Introduction to RPA & RCA

In all business sectors and industries, we are noticing an increase in repetitive and administrative tasks. Processes are becoming more complex, including many tools and systems that are often disconnected from each other. Heavy regulatory and compliance constraints require the implementation of cross-functional controls. This development clearly degrades quality, efficiency and proper use of resources. This leads to additional workload burdens for teams and departments, increases in life cycle duration impacting production, and additional costs and real risks for companies.

Robotic Process Automation (RPA) provides solutions for this situation. This technology is based on task automation by software robots, called "bots". These are programmed to reproduce and repeat the same actions as a user on a sequence of tasks framed by instructions and rules. With a fast, simple and non-invasive implementation, RPA is helping to create a new framework that updates the links between existing technologies and those who use them. 

In order to automate tasks requiring the simulation of human cognitive abilities such as reasoning and learning, some bots can use Artificial Intelligence.
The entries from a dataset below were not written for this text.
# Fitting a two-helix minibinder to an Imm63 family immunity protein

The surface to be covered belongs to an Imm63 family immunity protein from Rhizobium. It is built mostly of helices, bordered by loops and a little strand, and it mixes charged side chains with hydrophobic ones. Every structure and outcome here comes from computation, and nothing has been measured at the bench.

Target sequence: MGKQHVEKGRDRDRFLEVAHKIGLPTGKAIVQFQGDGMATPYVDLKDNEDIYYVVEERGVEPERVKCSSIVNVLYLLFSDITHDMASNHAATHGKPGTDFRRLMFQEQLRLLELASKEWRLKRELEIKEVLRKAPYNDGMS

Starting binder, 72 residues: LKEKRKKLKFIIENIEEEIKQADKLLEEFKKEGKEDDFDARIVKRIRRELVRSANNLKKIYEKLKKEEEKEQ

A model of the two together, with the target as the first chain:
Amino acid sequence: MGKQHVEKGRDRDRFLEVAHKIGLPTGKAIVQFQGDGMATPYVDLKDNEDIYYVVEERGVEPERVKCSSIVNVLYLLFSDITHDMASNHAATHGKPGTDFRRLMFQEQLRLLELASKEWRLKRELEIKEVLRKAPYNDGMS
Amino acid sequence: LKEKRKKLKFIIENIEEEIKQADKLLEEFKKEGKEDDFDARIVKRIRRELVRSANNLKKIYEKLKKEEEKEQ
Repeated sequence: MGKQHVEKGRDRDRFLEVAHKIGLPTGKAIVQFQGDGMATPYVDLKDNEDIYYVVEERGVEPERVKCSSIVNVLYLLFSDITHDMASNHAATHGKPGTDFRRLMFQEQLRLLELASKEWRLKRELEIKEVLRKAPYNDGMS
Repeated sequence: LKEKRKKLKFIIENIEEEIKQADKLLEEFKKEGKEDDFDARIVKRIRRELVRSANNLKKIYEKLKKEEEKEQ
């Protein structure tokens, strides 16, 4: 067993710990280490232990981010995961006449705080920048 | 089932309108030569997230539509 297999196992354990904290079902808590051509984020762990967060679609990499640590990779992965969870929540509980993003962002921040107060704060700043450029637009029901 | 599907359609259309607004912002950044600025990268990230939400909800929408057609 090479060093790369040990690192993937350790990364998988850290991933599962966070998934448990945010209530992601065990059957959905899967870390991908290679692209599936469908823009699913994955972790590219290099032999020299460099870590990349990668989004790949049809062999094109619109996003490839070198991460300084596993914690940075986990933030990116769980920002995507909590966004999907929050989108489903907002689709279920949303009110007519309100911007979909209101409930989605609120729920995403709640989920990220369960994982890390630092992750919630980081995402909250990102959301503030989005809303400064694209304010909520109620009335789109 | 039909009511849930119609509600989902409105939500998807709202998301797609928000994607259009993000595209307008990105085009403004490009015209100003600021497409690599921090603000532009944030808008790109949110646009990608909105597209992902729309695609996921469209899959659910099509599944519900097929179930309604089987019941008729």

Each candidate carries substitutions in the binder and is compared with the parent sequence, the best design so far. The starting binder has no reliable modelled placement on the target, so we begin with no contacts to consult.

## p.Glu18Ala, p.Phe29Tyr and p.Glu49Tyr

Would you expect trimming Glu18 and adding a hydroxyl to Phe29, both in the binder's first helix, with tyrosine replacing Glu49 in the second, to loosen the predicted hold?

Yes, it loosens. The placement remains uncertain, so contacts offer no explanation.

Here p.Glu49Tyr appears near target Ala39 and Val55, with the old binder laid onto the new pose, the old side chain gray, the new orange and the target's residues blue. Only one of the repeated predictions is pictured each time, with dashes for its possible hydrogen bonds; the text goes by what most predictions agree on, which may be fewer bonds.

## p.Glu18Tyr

Image recognition, machine learning or even natural language processing gives access to data left out by conventional tools. This is Cognitive Automation (CA).

In recent years, technologies based on automation and artificial intelligence have shown that they enable significant time savings, quality increases, cost reduction and resource valorization.  

In Life Sciences and Health Industries, all departments have processes eligible for automation. From clinical research to product safety, quality assurance to supply chains, commercial operations and IT. Some players have already experienced it for many office tasks and also within critical workflows.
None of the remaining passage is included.